Matthias, Italien, 2015, Schuljahr im Ausland mit Helga von Hoffmann-Stipendium:

Ich bin seit September in Italien und zwar auf Sizilien in Catania, welches nach Palermo die zweitgrößte Stadt Siziliens ist. Mir geht es gut und ich habe sehr viele interessante und schöne Erfahrungen in den letzten 4 Monaten machen können.

Meine italienische Gastfamilie

Meine Gastfamilie besteht aus meiner Mutter Laura, meinem Vater Nino und meinen beiden Gastbrüdern Giuseppe und Antonio. Antonio, der größere meiner beiden Gastbrüder macht  auch ein Austauschjahr, und zwar in China. Daher bin ich ihm noch nie in Person begegnet. Meine Eltern leiten einen kleinen Baumarkt ein wenig außerhalb der Stadt. Mein Vater ist oft nicht zu Hause, da er schon früh morgens aufstehen muss, um den Baumarkt zu öffnen. Außerdem fährt er mittags häufig Fahrrad auf dem Land. Er ist auch Hobbyjäger, weshalb er samstags oder sonntags auch selten zu Hause ist. Ich sehe ihn als einen eher ruhigen und ausgeglichenen Menschen, der gerne Witze macht.

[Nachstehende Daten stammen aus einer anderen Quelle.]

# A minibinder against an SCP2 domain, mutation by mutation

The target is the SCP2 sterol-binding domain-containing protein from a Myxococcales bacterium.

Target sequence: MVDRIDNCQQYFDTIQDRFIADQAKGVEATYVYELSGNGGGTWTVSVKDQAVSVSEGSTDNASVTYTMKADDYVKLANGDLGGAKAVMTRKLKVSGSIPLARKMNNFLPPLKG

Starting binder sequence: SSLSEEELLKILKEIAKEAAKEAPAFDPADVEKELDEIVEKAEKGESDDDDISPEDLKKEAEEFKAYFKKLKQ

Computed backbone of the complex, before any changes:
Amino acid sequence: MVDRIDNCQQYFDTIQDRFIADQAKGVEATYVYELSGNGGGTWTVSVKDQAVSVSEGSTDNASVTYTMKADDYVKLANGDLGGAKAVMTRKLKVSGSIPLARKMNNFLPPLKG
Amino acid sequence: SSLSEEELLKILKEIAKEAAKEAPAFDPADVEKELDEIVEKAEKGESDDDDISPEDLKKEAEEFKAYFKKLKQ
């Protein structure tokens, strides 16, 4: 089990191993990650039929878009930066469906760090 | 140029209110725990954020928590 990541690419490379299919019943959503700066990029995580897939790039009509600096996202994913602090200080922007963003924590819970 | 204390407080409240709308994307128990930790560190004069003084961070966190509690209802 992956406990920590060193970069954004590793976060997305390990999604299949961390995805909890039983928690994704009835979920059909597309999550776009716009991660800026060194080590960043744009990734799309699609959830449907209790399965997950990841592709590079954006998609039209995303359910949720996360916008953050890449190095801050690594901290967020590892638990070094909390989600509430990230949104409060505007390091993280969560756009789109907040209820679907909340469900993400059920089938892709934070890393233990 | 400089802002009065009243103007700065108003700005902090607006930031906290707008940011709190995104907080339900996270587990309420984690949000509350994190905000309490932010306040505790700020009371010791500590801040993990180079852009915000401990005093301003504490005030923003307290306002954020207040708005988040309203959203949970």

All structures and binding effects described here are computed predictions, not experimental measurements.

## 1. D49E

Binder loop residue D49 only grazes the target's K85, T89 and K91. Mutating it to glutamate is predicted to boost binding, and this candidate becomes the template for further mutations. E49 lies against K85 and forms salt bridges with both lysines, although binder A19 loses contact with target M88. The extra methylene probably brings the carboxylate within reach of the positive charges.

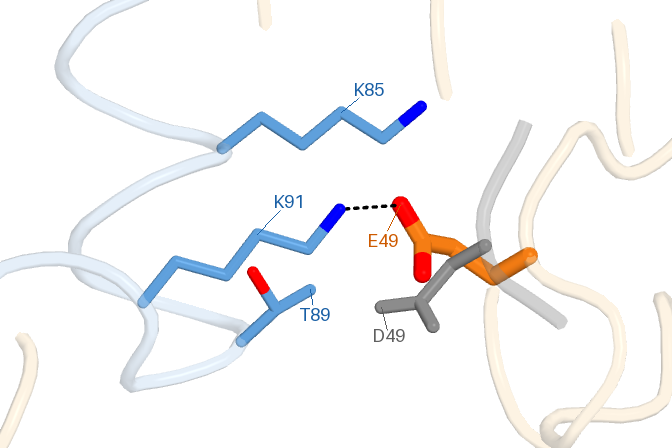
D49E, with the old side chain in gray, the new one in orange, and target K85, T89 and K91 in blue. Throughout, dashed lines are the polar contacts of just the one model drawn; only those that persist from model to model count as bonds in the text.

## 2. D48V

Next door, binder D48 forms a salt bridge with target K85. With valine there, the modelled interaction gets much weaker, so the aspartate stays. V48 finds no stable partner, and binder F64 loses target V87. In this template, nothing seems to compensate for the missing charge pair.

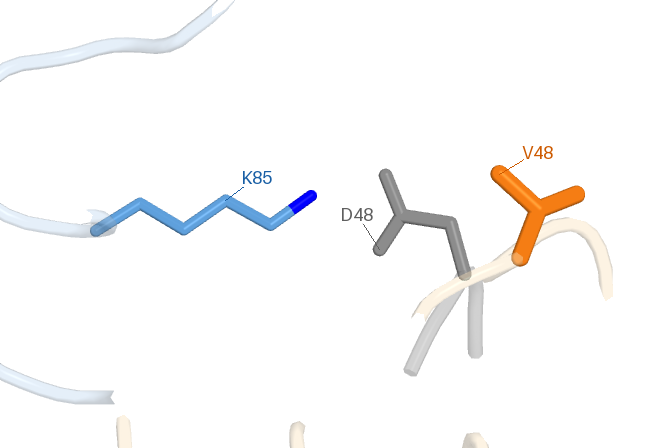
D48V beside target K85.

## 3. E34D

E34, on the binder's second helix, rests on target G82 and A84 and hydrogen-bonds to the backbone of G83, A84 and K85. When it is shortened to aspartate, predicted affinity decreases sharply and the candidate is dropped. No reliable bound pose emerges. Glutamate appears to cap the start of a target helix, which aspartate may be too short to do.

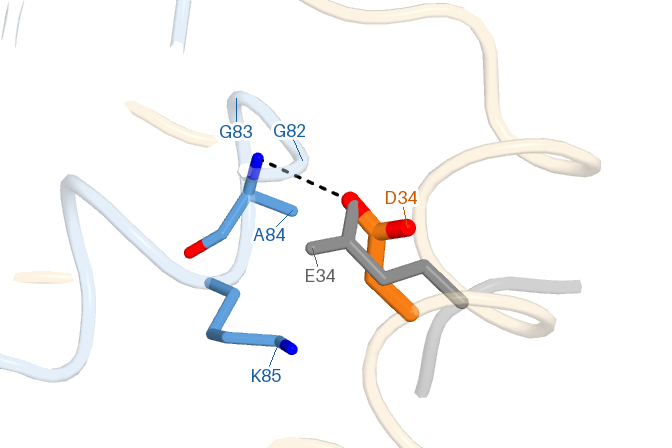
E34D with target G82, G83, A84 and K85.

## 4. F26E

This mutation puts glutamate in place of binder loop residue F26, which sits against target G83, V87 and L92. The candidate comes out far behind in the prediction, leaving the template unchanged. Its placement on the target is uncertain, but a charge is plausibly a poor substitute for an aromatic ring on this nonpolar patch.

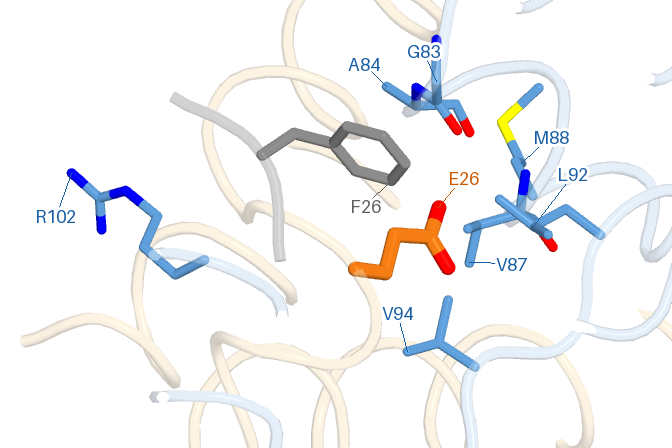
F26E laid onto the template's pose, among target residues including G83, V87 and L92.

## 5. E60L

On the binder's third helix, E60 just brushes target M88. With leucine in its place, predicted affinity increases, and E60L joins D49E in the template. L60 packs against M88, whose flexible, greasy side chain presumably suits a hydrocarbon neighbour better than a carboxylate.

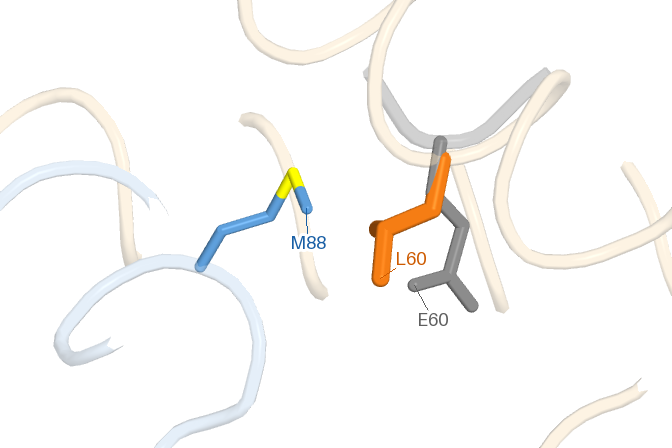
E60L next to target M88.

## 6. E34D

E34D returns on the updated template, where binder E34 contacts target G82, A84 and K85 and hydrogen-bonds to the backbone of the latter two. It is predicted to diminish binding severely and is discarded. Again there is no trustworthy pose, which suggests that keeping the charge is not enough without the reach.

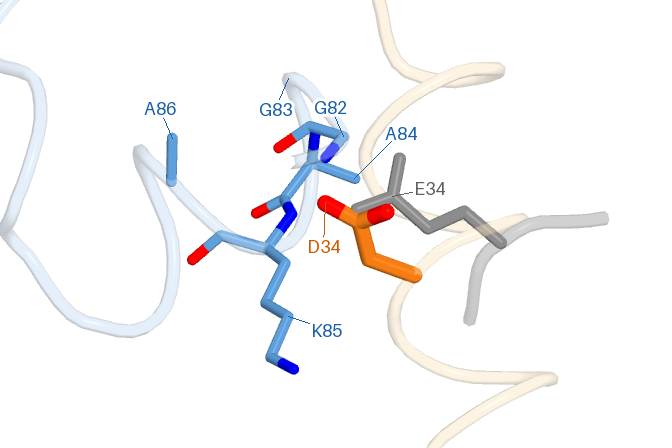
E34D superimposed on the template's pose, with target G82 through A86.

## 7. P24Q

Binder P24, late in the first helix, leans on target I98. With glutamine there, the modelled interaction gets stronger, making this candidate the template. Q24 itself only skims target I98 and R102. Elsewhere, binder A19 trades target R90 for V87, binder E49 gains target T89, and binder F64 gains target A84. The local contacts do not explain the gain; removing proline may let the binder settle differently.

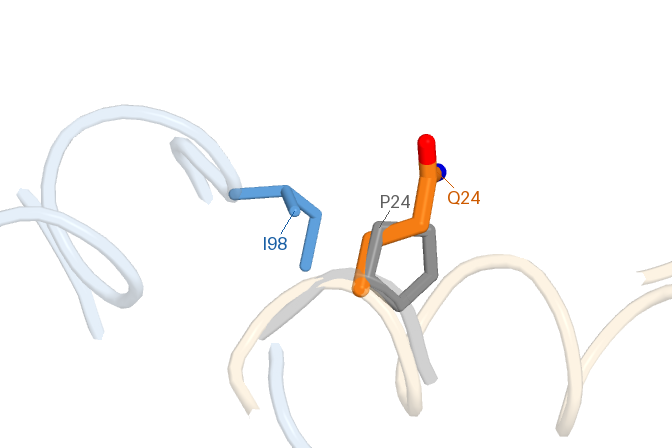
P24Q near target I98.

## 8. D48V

Meine Mutter stattdessen steht später auf und bringt meinen Gastbruder und mich zur Schule, um dann meinem Vater bei der Arbeit zu helfen. Mittags kommt sie nach Hause, um zu kochen und meinen kleinen Bruder zum Turnen zu bringen. Sie ist außerordentlich gut organisiert, mag Kunst und bedauert es, zu wenig Zeit zu haben, um sich mehr mit dieser beschäftigen zu können. Stattdessen ist sie selber kreativ und macht  kleine Dinge im Haus. Zum Beispiel hat sie an Weihnachten den Weihnachtsbaum geschmückt und eine riesige beleuchtete Krippe aufgestellt.

Wie oben erwähnt turnt mein kleiner Gastbruder professionell in einer Turnhalle im Süden der Stadt. Dorthin geht er fünfmal in der Woche für vier Stunden, um sich auf Wettbewerbe in ganz Sizilien vorzubereiten. Er ist dementsprechend muskulös und beherrscht Dinge wie einen Flickflack oder einen Vorwärtssalto aus dem Stand. Manchmal komme ich mit ihm mit in die Turnhalle. Zu Hause verbringt er einen Großteil seiner Freizeit damit, Playstation zu spielen oder notgedrungen für die Schule zu lernen. Er ist ein anhänglicher Mensch, allerdings übernimmt er in wichtigen Situationen auch mal die Verantwortung, vor allem, wenn es um Kinder geht.

Italienisch-Fortschritte

Wie für viele der Austauschschüler, die ich kenne, war auch für mich die erste Zeit in Italien am schwierigsten. Ich verstand das wenigste von dem, was um mich herum geredet wurde und war verwirrt von den vielen neuen Erfahrungen und Erlebnissen, die ich machte. Als ich im Flughafen ankam wollte meine Gastmutter ein gemeinsames Familienfoto machen und ich brauchte eine ganze Weile bis ich das verstand. Zu Hause angekommen zeigte sie mir die Wohnung, die ein Apartment in einem Mehrfamilienhaus ist, und erklärte mir, was ich im Haus zu tun habe. Dafür brauchte sie noch viel länger, als für das gemeinsame Foto. Schließlich fingen wir dann an, mein Handy als Übersetzer zu benutzen.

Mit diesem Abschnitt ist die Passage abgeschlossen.